If you thought that upward pressure had already been terrible (it was), you might want to plan for the idea that it could get worse (it has).

This is according to the IHS Markit PEG Engineering and Construction Cost Index.

The ECCI “is a diffusion index based on data independently obtained and compiled by IHS Markit from procurement executives from leading engineering, procurement, and construction firms.” The executives come from the Procurement Executives Group, a professional association of people in engineering and construction procurement.

Costs rose for the seventeenth consecutive month in March, according to the groups, and the headline cost increased from February’s  75.3 to 85.5 in March, the highest level in the ten-year history of the index. Materials and equipment went from 75.6 to 88.2, while subcontractor labor increased from 74.5 to 79.3.

Expected pricing in six months was also up for both headline and materials and equipment. Subcontractor labor, on the other hand, fell from 88.8 in February to 79.1, suggesting an expectation of lower prices toward late third quarter.

All rising rates of change have been accelerating.

Rising for the nineteenth straight month were shipping costs. Whether from Asia or Europe, the index hit 90. Many metal prices were up, with structural steel from 70.8 in February to 79.2 in March. Carbon steel pipe hit 87.5, while transformers and electrical equipment were 100. Copper-based wire and cable went from 79.2 to 95.5. The Russian invasion of Ukraine seems a likely factor, as the massive destruction will require large supplies of materials to eventually rebuild.

Indexes aren’t the same as specific prices.
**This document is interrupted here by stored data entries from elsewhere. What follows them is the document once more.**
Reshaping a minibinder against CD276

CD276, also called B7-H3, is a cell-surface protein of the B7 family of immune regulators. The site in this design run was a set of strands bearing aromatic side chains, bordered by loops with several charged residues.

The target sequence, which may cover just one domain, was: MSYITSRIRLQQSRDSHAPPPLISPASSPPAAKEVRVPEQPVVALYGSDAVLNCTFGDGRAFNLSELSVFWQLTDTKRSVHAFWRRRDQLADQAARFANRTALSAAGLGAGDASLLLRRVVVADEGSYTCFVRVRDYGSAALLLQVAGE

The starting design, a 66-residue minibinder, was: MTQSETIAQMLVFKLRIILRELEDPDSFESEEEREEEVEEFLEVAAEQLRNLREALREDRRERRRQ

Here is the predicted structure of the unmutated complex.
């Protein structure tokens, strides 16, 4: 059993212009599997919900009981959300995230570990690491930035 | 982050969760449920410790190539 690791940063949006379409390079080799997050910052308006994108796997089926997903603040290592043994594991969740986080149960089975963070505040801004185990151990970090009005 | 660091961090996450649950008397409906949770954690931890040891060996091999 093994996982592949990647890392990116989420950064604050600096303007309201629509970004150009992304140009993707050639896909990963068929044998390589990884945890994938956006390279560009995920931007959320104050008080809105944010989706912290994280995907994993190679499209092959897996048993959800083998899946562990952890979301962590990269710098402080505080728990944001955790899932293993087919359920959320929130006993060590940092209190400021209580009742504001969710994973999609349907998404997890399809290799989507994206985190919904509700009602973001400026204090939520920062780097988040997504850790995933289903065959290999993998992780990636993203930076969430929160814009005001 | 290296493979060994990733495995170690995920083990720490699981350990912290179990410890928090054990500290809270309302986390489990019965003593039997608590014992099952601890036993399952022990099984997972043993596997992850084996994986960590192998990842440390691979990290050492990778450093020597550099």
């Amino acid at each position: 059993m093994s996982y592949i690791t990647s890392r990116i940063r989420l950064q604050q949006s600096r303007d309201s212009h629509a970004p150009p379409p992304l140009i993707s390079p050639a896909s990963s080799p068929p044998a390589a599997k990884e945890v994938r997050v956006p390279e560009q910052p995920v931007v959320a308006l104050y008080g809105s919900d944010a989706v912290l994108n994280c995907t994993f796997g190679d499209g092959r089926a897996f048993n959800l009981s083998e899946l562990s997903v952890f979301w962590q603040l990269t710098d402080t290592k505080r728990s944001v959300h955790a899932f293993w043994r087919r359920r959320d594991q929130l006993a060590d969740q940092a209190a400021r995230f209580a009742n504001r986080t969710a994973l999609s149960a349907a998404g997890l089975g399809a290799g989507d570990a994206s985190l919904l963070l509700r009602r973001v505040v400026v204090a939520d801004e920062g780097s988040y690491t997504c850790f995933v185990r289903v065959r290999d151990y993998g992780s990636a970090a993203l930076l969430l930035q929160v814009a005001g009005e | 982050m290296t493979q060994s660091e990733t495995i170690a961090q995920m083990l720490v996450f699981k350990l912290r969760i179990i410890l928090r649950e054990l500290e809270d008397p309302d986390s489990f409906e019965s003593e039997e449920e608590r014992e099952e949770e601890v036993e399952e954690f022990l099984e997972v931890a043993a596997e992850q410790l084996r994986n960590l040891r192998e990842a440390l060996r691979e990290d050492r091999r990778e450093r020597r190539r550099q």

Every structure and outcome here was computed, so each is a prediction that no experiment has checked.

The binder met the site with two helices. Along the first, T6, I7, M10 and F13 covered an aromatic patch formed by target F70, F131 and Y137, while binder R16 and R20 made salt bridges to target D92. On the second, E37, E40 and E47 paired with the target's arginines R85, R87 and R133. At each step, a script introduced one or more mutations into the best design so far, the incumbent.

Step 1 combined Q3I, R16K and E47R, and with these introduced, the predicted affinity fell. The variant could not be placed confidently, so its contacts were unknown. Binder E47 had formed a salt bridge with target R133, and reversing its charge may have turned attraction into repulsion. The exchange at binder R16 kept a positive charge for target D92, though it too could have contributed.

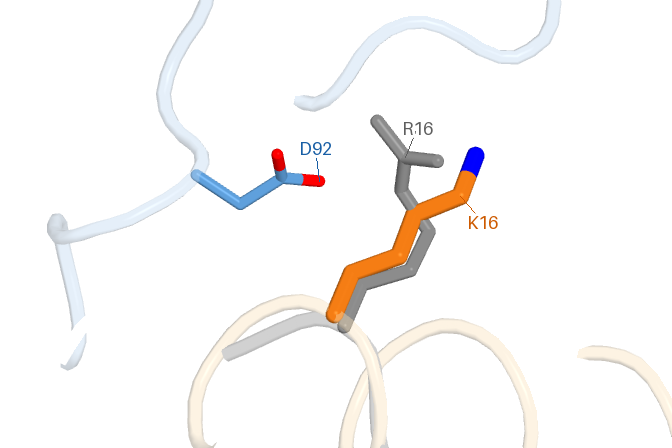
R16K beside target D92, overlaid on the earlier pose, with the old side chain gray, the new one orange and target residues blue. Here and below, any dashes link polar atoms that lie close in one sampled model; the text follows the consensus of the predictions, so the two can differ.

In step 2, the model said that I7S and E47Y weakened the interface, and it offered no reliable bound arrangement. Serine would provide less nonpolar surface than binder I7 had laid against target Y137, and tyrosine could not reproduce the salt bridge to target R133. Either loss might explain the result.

The latest futures price for lumber, according to Nasdaq, is just over $1,000, for example. That’s down from vertiginous highs in August 2021, but still high.

These continuing trends are likely to prove painful. New construction costs are rising faster than developers and builders have any hope of prescience. Increased costs mean higher replacement and maintenance costs, potentially compressing cap rates even more than has been the case and driving rents up higher as a result at a time when inflation is already a problem for commercial and consumer tenants.